Literary recommendation: ‘Rebel Letters 1’, a book that brings together essays by Ecuadorian authors who were silenced

By Fernando Endara | Anthropologist and Literature teacher

The editorial Alchemy Effect published in 2020 in digital format the collective book rebel Letters 1, whose physical copies were delivered to their authors and various libraries, journalists, scholars and researchers in the country.

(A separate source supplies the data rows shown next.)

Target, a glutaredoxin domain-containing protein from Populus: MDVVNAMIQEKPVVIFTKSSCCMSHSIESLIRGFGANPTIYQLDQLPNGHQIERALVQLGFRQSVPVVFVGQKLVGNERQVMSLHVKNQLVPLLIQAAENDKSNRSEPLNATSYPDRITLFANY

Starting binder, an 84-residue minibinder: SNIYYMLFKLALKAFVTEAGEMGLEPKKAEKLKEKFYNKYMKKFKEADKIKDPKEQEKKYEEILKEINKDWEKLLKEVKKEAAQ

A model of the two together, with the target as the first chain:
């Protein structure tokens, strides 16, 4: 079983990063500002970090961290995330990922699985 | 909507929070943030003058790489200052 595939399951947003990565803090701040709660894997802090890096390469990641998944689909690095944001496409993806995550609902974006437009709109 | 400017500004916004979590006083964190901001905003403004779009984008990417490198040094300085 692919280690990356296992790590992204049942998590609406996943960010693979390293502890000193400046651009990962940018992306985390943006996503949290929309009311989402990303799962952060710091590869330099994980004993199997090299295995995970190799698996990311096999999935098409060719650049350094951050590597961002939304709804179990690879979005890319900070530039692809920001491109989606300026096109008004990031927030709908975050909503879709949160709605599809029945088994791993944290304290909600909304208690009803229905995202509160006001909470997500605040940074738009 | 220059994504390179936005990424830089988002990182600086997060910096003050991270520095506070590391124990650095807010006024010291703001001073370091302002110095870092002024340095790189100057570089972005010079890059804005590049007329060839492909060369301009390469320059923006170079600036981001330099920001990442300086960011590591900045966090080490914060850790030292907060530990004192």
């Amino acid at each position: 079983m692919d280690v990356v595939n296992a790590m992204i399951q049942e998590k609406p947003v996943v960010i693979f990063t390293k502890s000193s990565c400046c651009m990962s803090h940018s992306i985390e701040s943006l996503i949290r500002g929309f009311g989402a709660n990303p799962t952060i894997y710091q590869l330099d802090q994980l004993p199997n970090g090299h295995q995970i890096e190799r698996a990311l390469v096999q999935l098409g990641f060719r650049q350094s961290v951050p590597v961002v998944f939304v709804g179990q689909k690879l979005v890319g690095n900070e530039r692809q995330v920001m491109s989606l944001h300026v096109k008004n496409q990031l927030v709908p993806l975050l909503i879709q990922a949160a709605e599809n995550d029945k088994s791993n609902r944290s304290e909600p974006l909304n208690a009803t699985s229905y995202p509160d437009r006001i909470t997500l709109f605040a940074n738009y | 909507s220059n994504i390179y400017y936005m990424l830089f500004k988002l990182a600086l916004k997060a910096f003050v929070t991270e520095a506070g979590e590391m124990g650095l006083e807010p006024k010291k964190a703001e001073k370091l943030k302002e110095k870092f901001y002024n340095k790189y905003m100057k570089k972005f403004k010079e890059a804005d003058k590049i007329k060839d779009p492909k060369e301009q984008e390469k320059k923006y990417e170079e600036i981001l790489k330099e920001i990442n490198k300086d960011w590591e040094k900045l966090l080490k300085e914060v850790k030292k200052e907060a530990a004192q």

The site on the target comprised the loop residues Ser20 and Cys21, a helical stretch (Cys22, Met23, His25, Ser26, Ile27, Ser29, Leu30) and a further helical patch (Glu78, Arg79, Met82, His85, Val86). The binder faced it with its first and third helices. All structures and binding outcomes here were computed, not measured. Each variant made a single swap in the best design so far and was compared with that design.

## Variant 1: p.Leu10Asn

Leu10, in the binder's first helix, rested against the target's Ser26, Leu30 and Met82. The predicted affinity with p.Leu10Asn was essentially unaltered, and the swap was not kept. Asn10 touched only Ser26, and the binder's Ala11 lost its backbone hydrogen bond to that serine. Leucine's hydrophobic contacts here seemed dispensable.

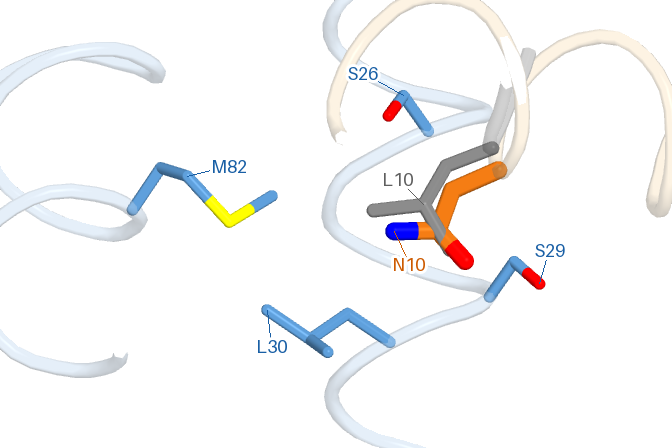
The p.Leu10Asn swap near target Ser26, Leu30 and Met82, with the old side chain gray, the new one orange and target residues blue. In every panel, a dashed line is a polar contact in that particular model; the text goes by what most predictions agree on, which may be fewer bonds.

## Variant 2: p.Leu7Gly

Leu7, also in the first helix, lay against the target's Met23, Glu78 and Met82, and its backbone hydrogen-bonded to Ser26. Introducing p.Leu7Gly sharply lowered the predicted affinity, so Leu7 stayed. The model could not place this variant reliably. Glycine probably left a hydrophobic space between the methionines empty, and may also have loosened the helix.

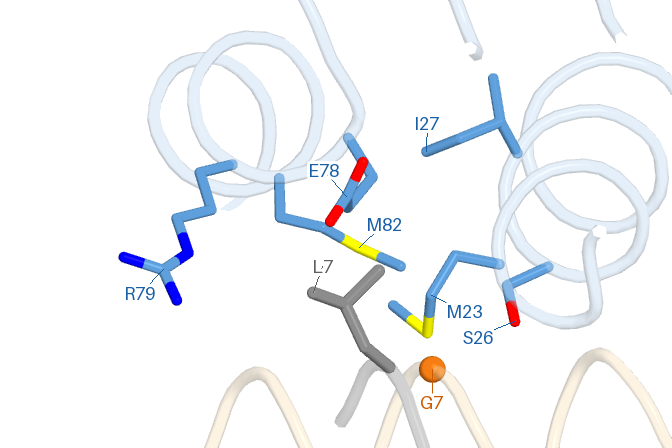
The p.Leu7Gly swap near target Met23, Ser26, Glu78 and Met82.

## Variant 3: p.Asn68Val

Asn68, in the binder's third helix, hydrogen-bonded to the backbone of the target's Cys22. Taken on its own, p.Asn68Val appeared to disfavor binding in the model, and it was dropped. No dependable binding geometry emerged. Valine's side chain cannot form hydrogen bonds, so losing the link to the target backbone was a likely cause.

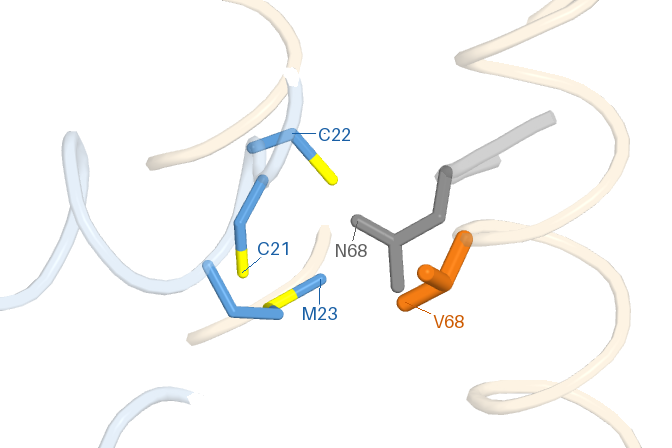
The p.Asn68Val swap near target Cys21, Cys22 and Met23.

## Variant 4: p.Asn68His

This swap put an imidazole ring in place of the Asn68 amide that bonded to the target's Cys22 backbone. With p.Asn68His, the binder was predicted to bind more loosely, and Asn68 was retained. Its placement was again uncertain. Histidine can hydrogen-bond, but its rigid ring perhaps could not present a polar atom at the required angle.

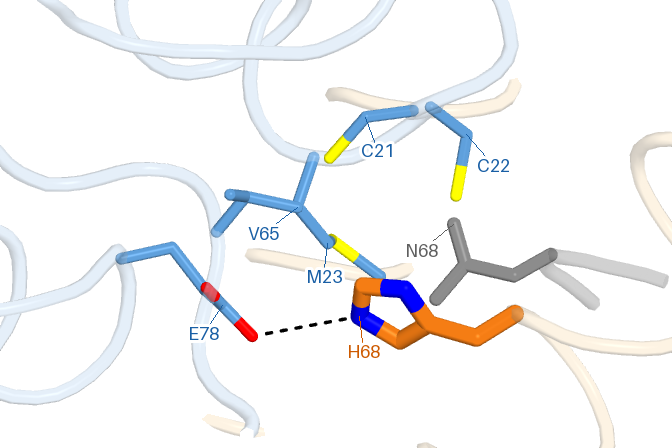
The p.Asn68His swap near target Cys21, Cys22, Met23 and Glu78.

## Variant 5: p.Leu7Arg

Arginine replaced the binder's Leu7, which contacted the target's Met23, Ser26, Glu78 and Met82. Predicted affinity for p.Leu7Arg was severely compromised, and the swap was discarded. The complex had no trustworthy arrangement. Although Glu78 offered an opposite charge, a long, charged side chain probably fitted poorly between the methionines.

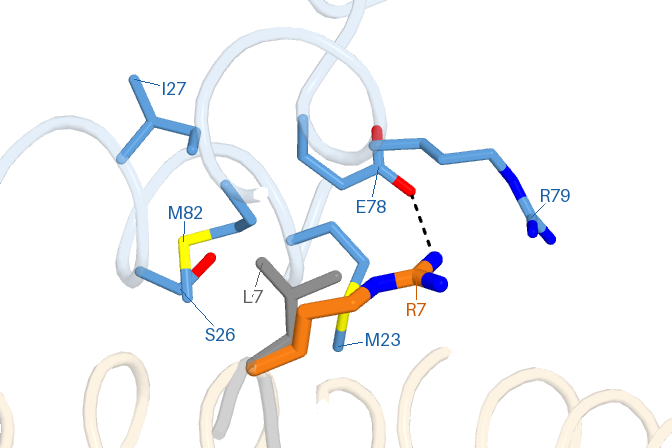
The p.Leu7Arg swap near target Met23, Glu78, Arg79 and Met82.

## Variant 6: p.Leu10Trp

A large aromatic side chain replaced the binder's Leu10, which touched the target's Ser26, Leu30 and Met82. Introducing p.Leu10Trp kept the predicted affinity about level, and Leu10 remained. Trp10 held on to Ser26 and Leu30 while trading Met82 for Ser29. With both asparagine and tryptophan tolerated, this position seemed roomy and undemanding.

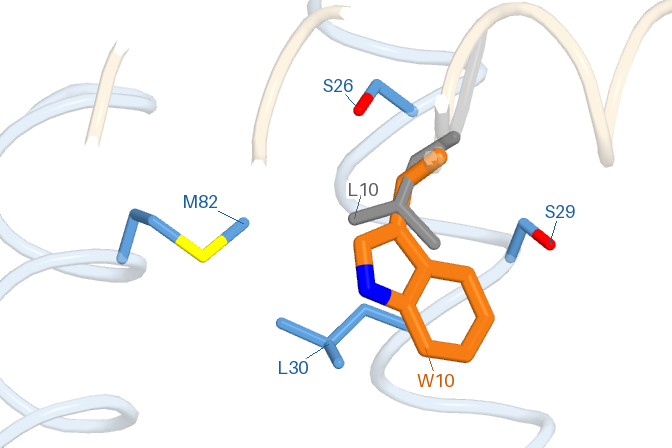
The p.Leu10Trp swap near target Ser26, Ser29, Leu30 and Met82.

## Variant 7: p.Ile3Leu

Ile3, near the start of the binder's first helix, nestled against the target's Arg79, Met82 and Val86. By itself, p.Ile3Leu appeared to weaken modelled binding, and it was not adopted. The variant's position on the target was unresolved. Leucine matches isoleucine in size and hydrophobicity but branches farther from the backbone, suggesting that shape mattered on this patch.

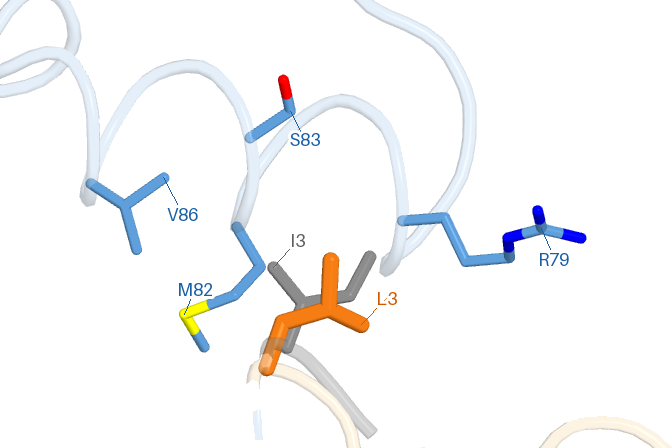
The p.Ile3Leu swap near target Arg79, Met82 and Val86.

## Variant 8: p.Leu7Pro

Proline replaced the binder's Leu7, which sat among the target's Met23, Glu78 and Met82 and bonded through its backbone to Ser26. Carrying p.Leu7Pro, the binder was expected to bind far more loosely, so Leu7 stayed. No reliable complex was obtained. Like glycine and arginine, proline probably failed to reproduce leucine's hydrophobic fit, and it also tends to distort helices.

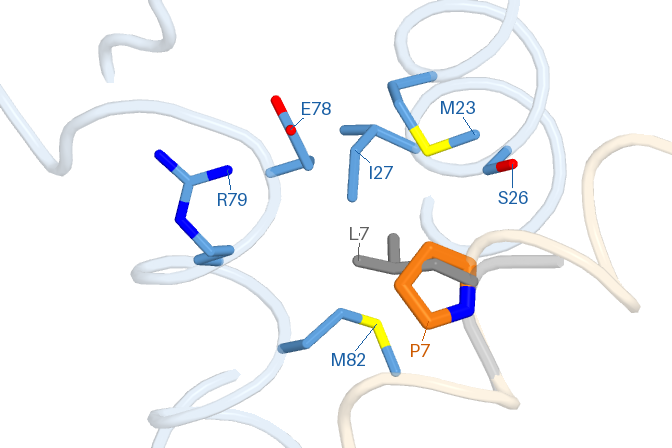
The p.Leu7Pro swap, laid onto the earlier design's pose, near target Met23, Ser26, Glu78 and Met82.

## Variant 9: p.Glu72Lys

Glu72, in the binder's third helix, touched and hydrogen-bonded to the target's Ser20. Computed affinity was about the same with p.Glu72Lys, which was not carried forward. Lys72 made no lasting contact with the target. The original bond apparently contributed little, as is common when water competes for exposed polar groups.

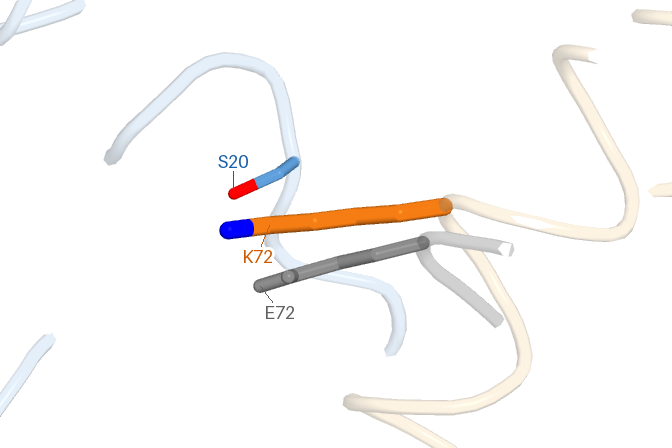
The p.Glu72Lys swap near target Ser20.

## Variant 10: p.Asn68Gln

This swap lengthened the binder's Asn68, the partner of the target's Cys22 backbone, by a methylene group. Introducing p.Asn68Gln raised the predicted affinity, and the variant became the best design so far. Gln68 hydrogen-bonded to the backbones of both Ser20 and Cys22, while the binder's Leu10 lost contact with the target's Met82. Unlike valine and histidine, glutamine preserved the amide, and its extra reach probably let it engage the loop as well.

A book that consists of six biographical essays that cover the life and work of authors of Ecuadorian letters who, at the juncture of politics and literature, were silenced or erased from the canon.

The book begins with the work of the scholar of Ecuadorian literature, manager of the work and the publisher, Ximena de los Angeles Flores, titled Marietta de Veintimillaa unique woman at the crossroads of the conservative and the liberal, an essay that reflects on how little has been written or disseminated about women writers at the beginning of the republic and that recovers the immense stature of La Generalita, Marietta de Veintimilla, niece of President Ignacio de Veintimilla.

It is no secret to anyone that Marietta controlled the strings of her uncle’s government, serving as first lady and counselor, combining private life with state administration, confronting adversaries and sycophants in the political intrigues of conservatives and liberals. Ecuadorian history depicts the Veintimilla government as a period of mistakes, waste and corruption, which culminated in the exile of the president, his supporters and his family. From exile in Lima, Marietta published Ecuadorian pages, in 1890, under the seal of the Liberal press of F. Macías y Ca, provoking countless controversial and controversial comments. Its literary and historical value is that for the first time a woman wrote and published a work with a high political content, a field almost forbidden to women of her time.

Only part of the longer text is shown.